A particle of mass 1 kg is thrown vertically upwards with speed 100 m/s. After 5 s, it explodes into two parts. One part of mass 300 g comes back with speed 24 m/s, What is the speed of other part just after explosion?
(a) 100 m/s upwards (b) 600 m/s upwards
(c) 600 m/s upwards (d)81.7 m/s upwards

To solve the problem, we will follow these steps: ### Step 1: Calculate the velocity of the particle after 5 seconds The particle is thrown upwards with an initial velocity \( u = 100 \, \text{m/s} \). The acceleration due to gravity \( g \) acts downwards, which we take as \( -10 \, \text{m/s}^2 \). Using the first equation of motion: \[ v = u + at \] where: - \( v \) = final velocity after time \( t \) - \( u = 100 \, \text{m/s} \) - \( a = -g = -10 \, \text{m/s}^2 \) - \( t = 5 \, \text{s} \) Substituting the values: \[ v = 100 + (-10) \times 5 = 100 - 50 = 50 \, \text{m/s} \] ### Step 2: Apply the conservation of momentum Before the explosion, the total momentum of the system is: \[ \text{Initial Momentum} = \text{mass} \times \text{velocity} = 1 \, \text{kg} \times 50 \, \text{m/s} = 50 \, \text{kg m/s} \] After the explosion, the particle splits into two parts: - Mass \( m_1 = 300 \, \text{g} = 0.3 \, \text{kg} \) comes back with a speed of \( v_1 = -24 \, \text{m/s} \) (downward). - The other mass \( m_2 = 700 \, \text{g} = 0.7 \, \text{kg} \) has an unknown speed \( v_2 \) (upward).
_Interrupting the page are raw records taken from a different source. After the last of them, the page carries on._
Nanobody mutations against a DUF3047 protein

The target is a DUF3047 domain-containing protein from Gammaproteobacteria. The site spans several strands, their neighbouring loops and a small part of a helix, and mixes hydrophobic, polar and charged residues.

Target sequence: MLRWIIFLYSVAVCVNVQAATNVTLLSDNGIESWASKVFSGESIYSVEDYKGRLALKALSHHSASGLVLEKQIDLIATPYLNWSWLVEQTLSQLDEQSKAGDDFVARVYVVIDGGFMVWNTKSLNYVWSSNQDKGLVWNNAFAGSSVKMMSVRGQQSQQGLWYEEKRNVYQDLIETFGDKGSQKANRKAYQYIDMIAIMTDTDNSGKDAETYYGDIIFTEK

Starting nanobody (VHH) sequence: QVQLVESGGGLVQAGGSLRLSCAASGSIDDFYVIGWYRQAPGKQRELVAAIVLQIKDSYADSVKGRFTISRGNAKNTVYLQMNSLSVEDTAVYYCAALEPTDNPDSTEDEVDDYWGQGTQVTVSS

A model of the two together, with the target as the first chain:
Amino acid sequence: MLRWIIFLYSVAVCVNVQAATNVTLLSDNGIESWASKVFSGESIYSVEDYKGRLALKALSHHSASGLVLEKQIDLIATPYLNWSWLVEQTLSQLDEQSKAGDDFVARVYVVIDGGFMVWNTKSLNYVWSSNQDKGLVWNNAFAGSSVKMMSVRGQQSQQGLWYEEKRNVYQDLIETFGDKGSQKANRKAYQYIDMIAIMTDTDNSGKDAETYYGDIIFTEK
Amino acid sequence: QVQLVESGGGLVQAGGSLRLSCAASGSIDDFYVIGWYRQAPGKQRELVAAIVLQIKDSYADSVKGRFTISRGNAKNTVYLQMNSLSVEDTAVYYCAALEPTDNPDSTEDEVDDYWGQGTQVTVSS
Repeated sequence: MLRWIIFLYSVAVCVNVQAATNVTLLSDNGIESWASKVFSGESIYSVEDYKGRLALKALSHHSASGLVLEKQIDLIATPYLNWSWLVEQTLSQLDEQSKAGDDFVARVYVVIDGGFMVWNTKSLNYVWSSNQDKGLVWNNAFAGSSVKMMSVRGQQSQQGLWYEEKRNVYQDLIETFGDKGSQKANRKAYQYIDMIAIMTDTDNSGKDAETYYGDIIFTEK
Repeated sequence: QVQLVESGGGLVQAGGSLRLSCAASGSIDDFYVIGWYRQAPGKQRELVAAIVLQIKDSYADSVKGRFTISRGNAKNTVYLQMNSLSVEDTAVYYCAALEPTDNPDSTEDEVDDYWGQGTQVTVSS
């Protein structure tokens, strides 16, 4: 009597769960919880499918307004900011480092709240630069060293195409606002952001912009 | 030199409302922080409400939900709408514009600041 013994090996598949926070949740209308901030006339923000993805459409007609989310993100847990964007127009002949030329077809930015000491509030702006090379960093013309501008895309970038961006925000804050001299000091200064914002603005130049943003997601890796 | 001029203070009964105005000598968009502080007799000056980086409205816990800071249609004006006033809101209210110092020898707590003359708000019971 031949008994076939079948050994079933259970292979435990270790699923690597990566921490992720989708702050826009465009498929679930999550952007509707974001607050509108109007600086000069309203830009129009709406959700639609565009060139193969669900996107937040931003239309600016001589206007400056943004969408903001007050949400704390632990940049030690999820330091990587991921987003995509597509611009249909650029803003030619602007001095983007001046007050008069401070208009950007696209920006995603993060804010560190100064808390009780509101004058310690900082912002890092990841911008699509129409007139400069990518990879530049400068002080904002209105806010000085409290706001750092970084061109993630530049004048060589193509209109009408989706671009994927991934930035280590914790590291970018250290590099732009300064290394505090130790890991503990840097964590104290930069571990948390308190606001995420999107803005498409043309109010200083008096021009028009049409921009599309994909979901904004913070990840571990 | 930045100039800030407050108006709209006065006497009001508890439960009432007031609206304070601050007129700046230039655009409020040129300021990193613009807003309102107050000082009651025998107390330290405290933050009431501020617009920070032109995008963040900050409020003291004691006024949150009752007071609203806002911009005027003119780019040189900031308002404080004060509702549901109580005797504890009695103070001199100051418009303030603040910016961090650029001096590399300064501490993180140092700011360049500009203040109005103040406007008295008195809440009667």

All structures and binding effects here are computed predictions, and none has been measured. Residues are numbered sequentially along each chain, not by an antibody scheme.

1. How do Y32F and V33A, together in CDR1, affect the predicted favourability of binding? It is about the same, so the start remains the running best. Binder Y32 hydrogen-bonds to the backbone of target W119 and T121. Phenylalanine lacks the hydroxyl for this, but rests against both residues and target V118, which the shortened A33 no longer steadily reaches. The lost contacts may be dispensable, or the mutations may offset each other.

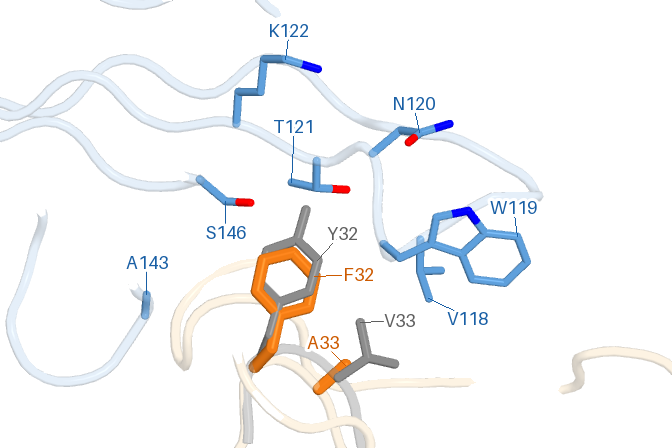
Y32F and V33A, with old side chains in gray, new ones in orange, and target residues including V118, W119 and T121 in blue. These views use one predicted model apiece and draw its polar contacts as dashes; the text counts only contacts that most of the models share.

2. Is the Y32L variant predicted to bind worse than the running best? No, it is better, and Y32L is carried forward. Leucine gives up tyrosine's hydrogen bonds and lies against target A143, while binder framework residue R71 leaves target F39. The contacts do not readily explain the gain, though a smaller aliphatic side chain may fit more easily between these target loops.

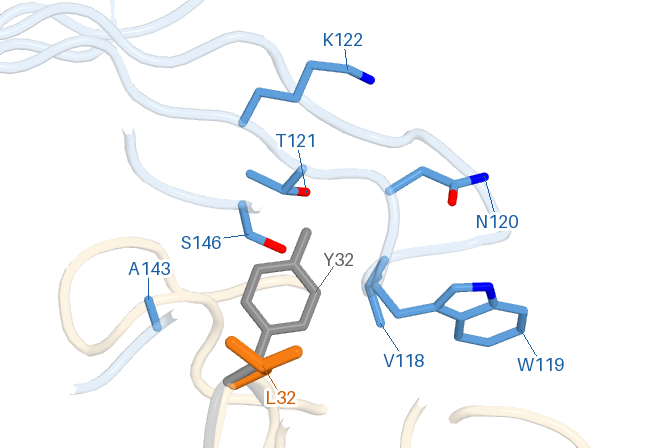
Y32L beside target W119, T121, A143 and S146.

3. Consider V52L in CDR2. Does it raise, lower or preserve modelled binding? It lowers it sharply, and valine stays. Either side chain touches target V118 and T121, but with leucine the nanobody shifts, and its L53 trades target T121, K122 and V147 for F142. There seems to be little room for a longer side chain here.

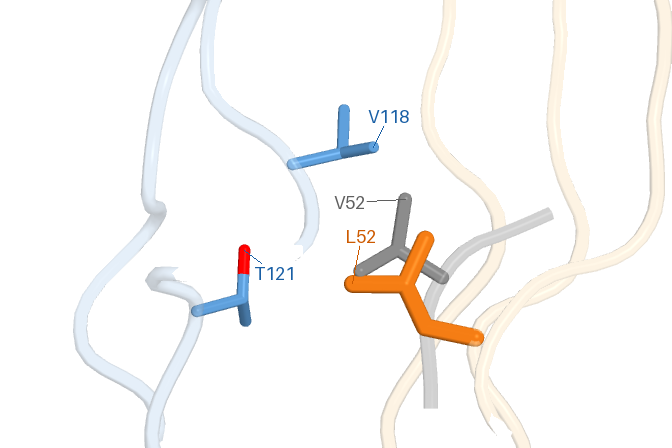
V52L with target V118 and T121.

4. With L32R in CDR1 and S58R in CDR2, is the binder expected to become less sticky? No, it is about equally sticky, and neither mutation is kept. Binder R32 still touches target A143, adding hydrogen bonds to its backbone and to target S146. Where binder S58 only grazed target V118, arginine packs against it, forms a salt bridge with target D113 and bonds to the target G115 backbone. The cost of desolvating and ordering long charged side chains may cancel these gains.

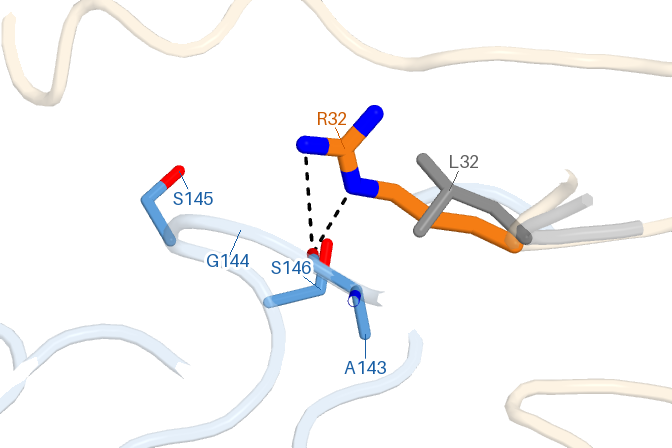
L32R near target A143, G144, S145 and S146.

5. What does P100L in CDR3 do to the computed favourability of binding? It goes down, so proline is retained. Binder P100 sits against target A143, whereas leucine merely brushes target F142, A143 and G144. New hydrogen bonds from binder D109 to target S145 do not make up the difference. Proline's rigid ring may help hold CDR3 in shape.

Using the conservation of momentum: \[ \text{Initial Momentum} = \text{Final Momentum} \] \[ 50 = (0.3 \times -24) + (0.7 \times v_2) \] ### Step 3: Solve for \( v_2 \) Calculating the momentum of the first part: \[ 0.3 \times -24 = -7.2 \, \text{kg m/s} \] Substituting this into the momentum equation: \[ 50 = -7.2 + 0.7 v_2 \] Adding \( 7.2 \) to both sides: \[ 50 + 7.2 = 0.7 v_2 \] \[ 57.2 = 0.7 v_2 \] Now, divide both sides by \( 0.7 \): \[ v_2 = \frac{57.2}{0.7} = 81.7142857 \approx 81.7 \, \text{m/s} \] ### Final Answer The speed of the other part just after the explosion is approximately \( 81.7 \, \text{m/s} \) upwards.